If you want your cats to compete as unaltered Champions, though, not breeding isn't an option. Female cats shouldn't be allowed to spend three heat cycles celibate - it can lead to health and mental problems, Garey says. Then there's all the caterwauling to endure. So why did she start showing cats, after 13 years as a show-dog mom? "It's very addictive," Garey admits.
Breeding creates a cycle that leads to more breeding. In recent years, concern about animal overpopulation has inspired legislative efforts to regulate small-scale "hobby breeders" such as Phinney and the Woodruffs. The Pet Animal Welfare Statute, which Senator Rick Santorum (R-PA) introduced in 2005, would have brought such breeders under the jurisdiction of the U.S. Department of Agriculture.
Woodruff worries that such laws will eventually be passed, if not at the federal, then at the state or municipal level, where fees imposed on breeders might be seen as a revenue source. Although she decries "backyard breeders" - such as one local woman who charged $350 apiece for Persians crossed with Maine Coons, complete with faked papers - Woodruff worries that regulation might crowd out the very possibility of purebreds. "We're just trying to be responsible, to keep the population down and keep them out of shelters," she says. "It isn't the purebred people who are filling up the Humane Society, so why are they after us?"

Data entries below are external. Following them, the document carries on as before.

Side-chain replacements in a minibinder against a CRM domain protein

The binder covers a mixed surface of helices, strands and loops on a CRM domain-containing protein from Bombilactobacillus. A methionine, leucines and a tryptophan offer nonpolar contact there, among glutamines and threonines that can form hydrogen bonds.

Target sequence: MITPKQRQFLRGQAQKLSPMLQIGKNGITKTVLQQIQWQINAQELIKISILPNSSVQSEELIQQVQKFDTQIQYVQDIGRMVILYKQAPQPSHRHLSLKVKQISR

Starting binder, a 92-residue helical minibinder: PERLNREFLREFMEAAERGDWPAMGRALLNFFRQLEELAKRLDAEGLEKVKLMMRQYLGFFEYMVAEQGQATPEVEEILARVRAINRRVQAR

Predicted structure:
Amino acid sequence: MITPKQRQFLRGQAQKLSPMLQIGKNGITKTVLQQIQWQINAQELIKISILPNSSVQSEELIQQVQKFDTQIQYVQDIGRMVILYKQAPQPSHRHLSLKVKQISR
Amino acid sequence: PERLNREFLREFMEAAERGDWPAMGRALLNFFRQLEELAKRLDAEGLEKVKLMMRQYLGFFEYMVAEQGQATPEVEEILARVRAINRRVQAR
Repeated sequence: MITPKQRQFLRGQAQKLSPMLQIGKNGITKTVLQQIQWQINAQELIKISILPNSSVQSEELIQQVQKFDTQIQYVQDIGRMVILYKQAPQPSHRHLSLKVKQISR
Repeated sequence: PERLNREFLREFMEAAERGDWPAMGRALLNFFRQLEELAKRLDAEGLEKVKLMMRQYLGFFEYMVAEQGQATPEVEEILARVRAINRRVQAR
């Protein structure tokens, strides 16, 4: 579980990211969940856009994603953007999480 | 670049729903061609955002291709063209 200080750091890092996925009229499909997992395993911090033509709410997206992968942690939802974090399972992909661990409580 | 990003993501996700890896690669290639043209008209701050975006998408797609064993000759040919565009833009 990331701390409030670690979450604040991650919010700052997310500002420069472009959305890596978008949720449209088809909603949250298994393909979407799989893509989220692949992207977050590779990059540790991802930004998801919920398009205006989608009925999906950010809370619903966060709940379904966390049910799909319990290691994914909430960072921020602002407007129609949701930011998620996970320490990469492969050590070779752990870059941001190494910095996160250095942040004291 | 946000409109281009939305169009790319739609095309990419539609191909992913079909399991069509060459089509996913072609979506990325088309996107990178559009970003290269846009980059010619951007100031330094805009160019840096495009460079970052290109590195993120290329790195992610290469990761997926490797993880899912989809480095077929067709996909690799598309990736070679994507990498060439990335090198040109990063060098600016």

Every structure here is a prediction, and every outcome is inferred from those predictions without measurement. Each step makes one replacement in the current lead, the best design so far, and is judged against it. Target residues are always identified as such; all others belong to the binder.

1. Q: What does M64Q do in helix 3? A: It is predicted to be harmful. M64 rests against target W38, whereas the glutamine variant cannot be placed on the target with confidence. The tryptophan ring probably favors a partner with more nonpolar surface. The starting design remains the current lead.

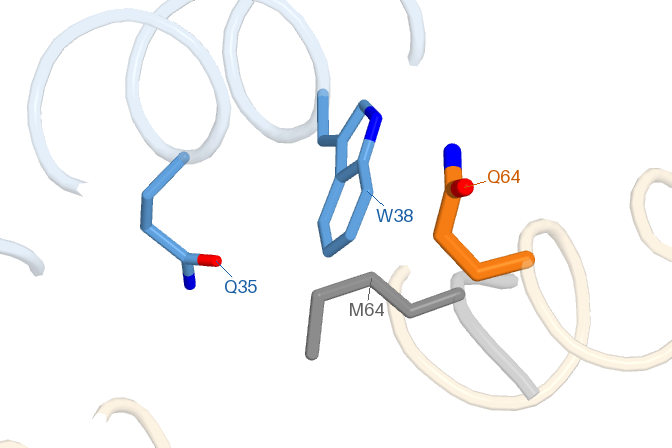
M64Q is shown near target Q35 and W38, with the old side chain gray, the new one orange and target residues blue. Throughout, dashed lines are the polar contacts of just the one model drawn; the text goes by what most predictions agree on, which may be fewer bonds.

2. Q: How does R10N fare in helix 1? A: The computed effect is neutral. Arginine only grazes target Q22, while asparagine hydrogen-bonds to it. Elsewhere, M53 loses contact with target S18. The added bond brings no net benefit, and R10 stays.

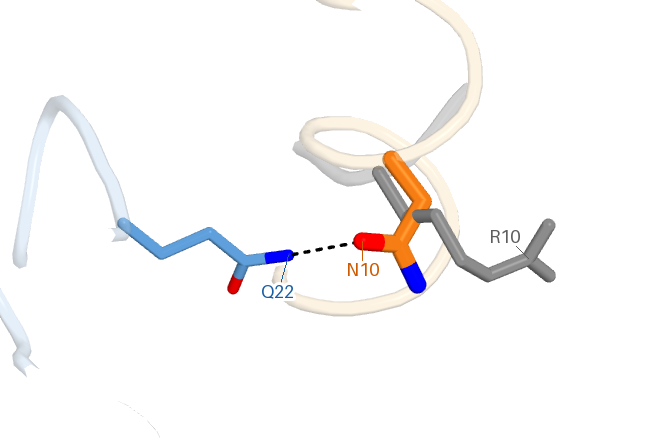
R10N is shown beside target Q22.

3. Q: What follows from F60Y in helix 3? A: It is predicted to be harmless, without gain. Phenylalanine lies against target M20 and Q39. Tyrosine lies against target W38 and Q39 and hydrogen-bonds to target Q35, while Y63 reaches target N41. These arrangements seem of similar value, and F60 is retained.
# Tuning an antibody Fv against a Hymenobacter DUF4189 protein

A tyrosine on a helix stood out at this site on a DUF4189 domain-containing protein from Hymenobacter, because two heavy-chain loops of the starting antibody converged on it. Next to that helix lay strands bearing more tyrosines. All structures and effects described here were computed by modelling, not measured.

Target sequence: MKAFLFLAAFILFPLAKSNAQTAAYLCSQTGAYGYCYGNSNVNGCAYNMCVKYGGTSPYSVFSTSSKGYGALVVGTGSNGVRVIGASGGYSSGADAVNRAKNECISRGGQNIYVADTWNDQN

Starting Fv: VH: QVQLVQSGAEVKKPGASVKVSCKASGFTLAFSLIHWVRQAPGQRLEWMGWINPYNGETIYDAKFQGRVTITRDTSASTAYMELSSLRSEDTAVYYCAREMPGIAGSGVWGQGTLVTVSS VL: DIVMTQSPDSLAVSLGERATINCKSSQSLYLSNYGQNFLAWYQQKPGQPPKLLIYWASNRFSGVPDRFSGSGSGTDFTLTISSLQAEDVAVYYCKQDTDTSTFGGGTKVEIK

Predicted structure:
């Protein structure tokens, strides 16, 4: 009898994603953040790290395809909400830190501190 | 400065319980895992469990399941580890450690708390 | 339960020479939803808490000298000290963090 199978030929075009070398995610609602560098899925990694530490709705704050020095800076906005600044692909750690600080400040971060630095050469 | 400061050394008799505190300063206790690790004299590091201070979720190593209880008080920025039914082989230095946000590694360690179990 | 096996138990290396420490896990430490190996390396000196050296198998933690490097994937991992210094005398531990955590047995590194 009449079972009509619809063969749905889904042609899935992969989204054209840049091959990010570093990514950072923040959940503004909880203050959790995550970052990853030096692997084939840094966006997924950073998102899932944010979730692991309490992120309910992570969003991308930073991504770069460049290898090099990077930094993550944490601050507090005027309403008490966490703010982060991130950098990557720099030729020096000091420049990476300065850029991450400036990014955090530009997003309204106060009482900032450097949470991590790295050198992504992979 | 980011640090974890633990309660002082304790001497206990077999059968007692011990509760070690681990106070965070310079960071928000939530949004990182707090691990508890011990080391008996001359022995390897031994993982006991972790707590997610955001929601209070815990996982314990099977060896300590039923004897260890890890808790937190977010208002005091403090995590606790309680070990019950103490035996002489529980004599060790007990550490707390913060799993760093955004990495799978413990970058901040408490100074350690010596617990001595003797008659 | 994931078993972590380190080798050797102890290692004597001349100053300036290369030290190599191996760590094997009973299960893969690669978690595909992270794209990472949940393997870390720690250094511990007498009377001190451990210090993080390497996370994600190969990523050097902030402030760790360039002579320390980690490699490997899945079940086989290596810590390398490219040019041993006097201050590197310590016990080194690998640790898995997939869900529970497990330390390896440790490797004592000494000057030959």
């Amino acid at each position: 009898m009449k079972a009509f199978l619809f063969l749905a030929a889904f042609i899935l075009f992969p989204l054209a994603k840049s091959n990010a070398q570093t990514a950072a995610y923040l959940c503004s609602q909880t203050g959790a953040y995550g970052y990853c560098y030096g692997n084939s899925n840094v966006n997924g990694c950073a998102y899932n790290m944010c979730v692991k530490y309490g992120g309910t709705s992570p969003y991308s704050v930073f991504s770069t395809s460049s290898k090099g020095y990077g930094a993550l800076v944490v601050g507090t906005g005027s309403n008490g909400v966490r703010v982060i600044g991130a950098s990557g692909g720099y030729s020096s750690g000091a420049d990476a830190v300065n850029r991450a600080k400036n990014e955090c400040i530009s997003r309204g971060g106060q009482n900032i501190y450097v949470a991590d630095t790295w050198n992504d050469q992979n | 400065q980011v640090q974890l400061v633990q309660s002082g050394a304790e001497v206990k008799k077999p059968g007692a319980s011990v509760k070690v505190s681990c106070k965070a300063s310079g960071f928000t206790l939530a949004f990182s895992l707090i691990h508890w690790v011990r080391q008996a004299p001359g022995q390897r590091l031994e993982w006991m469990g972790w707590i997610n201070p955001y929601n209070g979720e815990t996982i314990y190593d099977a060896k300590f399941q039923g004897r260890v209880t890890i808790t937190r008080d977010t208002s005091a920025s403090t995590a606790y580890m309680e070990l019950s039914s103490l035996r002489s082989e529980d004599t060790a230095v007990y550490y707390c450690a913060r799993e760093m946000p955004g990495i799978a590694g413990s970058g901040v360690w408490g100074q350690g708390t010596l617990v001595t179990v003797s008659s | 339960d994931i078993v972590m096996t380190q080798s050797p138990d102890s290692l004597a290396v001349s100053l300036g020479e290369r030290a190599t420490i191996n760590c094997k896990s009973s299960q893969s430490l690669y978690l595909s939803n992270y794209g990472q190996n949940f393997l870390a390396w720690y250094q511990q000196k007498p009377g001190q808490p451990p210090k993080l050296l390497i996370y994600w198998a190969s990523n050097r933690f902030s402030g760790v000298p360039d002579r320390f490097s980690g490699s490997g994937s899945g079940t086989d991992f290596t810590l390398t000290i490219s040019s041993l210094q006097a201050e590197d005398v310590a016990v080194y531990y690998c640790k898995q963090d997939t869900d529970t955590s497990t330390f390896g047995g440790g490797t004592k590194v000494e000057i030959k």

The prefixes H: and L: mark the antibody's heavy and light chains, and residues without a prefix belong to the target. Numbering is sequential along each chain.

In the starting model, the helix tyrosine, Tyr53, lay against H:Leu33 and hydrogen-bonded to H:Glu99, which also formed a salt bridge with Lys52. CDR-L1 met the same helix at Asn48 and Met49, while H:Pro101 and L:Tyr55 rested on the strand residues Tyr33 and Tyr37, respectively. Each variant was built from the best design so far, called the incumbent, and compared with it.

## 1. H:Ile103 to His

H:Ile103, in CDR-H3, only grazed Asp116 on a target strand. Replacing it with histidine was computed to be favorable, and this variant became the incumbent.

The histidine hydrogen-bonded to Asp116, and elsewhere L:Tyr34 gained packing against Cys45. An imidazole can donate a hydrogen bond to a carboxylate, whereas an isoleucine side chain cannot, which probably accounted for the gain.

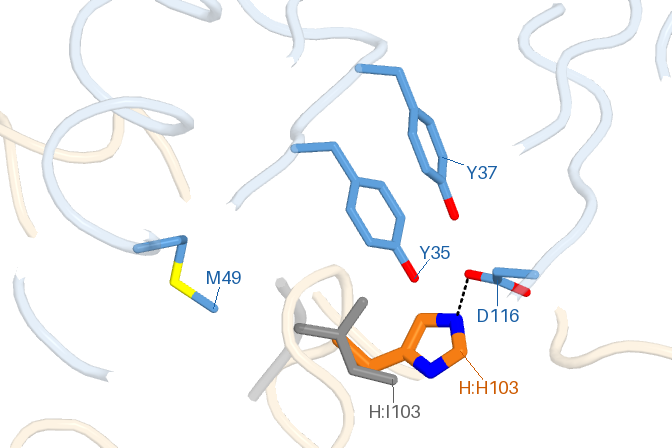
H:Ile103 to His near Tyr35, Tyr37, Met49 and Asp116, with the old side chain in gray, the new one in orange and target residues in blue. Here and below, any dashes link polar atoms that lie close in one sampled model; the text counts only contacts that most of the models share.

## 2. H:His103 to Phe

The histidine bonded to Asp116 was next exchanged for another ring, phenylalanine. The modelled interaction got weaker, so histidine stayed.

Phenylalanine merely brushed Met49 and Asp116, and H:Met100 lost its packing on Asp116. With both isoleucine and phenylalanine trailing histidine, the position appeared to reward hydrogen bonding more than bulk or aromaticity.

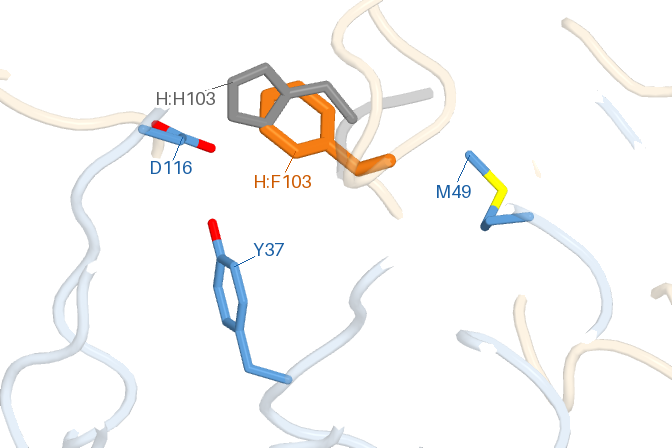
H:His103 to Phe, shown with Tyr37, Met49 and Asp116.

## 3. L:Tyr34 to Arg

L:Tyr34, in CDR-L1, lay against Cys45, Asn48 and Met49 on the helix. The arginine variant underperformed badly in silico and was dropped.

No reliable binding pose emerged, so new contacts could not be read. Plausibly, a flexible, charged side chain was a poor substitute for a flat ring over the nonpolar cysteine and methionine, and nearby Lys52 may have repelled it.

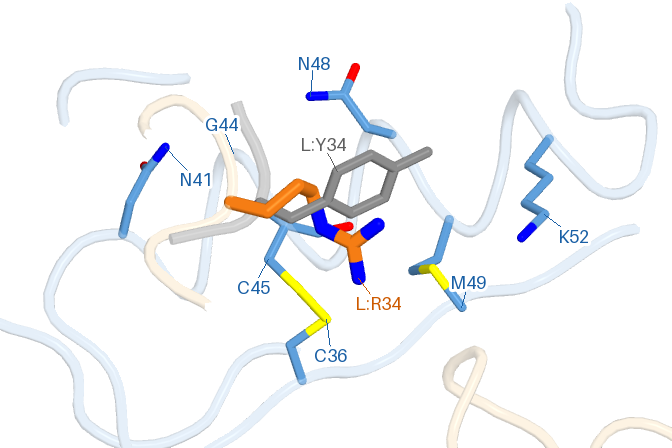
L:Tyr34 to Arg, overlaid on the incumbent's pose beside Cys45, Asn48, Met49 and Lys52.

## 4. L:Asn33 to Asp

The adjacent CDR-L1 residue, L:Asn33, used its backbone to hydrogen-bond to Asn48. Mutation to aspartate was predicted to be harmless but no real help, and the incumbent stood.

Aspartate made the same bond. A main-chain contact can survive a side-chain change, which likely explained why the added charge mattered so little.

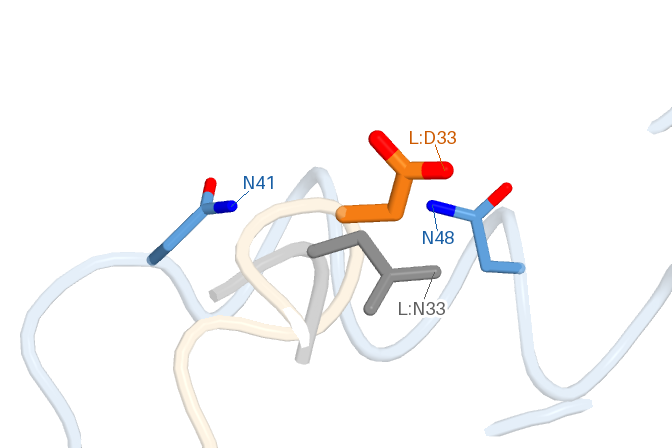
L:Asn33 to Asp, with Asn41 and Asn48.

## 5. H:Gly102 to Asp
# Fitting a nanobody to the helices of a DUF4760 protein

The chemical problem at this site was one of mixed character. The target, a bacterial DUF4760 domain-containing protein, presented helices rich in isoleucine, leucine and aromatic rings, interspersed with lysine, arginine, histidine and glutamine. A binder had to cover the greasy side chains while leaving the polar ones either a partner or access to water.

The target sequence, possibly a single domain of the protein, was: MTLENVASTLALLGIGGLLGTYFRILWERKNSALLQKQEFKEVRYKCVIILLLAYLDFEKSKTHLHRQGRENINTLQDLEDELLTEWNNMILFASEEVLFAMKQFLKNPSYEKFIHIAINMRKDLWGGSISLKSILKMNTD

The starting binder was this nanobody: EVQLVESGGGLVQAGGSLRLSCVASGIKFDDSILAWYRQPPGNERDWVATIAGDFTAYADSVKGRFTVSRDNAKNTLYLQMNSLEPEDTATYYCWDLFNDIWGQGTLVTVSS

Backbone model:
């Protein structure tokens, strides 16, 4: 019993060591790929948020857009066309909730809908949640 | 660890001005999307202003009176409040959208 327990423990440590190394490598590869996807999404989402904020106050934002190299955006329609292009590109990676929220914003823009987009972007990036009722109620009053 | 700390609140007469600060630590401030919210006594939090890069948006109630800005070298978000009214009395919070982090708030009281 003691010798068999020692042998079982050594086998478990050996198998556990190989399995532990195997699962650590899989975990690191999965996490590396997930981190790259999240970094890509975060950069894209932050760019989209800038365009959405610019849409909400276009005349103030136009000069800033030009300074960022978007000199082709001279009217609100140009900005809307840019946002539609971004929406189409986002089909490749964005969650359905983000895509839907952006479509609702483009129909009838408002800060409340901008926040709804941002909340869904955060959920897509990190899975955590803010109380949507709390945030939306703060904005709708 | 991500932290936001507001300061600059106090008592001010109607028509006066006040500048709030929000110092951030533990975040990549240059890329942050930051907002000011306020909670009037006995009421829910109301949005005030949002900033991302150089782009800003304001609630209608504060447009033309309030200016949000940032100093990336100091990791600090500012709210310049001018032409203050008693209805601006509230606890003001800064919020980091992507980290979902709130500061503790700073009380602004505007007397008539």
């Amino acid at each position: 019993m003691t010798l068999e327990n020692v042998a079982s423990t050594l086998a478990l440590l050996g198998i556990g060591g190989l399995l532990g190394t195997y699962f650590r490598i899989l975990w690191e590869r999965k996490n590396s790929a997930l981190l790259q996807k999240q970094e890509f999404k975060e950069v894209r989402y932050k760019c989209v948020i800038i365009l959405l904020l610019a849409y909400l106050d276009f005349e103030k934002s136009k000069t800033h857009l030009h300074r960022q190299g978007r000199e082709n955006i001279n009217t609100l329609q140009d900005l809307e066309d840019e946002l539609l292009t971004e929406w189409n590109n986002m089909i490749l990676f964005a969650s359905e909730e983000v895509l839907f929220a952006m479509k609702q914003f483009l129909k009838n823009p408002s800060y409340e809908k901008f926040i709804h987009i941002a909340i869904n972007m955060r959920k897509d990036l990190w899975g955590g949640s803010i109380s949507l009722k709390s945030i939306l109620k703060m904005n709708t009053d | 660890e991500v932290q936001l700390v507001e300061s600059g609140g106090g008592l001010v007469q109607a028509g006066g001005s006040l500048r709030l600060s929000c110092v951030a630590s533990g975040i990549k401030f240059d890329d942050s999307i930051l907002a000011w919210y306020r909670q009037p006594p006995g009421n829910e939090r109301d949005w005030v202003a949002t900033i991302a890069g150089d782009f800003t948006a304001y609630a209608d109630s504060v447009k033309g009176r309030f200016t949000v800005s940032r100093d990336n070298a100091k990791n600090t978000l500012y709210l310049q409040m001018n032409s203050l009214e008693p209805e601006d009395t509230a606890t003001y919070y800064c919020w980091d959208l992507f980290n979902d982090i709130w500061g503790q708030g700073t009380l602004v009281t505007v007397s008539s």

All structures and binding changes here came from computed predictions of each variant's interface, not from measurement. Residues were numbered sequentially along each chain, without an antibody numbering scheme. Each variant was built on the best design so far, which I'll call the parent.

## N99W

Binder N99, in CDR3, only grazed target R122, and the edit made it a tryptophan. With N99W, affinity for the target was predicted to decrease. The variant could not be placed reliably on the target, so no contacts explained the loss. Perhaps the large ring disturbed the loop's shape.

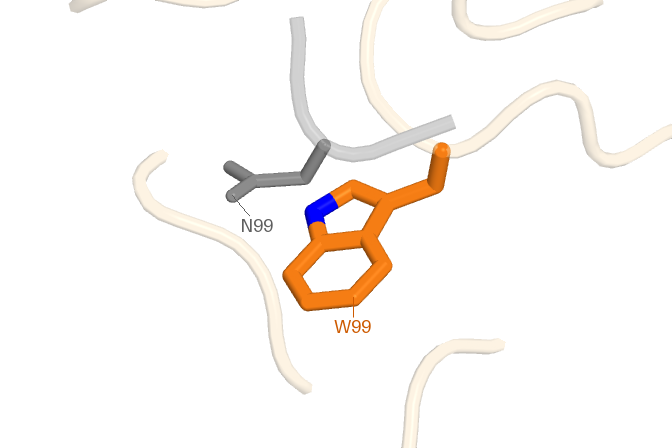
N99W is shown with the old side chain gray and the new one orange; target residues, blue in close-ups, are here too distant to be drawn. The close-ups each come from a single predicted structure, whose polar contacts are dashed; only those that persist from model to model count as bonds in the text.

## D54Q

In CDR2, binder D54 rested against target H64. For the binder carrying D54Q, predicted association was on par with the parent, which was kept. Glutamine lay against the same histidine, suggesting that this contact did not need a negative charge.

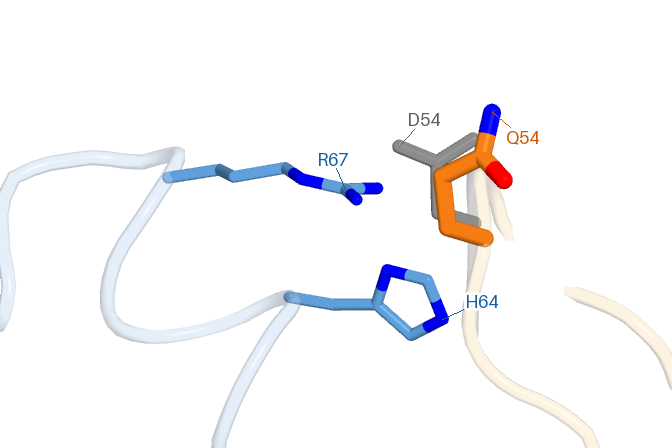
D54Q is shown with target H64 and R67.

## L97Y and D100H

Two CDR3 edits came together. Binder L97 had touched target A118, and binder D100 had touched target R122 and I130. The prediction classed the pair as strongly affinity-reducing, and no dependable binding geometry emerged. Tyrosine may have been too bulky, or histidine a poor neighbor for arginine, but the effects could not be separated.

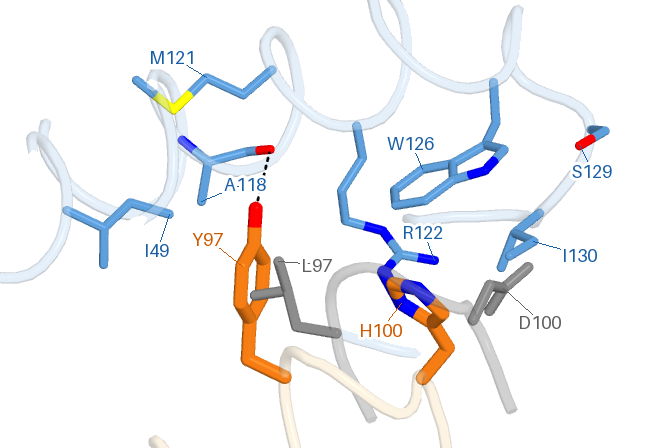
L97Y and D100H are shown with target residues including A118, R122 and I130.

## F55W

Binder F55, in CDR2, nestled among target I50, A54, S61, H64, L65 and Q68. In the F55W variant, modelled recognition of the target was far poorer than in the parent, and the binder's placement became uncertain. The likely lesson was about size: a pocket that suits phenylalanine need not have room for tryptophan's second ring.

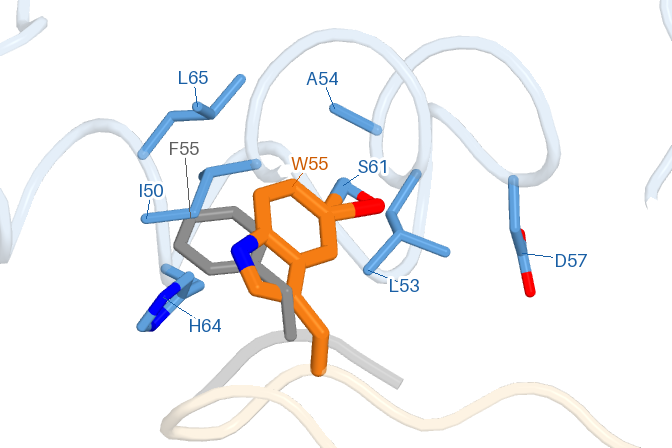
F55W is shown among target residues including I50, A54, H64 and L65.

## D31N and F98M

Back at Animotion, the Himalayans don't realize they could be at the center of a battle that pits cat and dog fanciers against regulators and animal-rights activists. While the older cats lounge like languid prop Persians from a James Bond movie, curious Nonie rises on her hind legs to grip a visitor's hand with her forepaws. Downstairs, one of the females claws impatiently at the wire mesh of Monkey's cage. For all their baroque appearance and breeding, these cats act just like cats.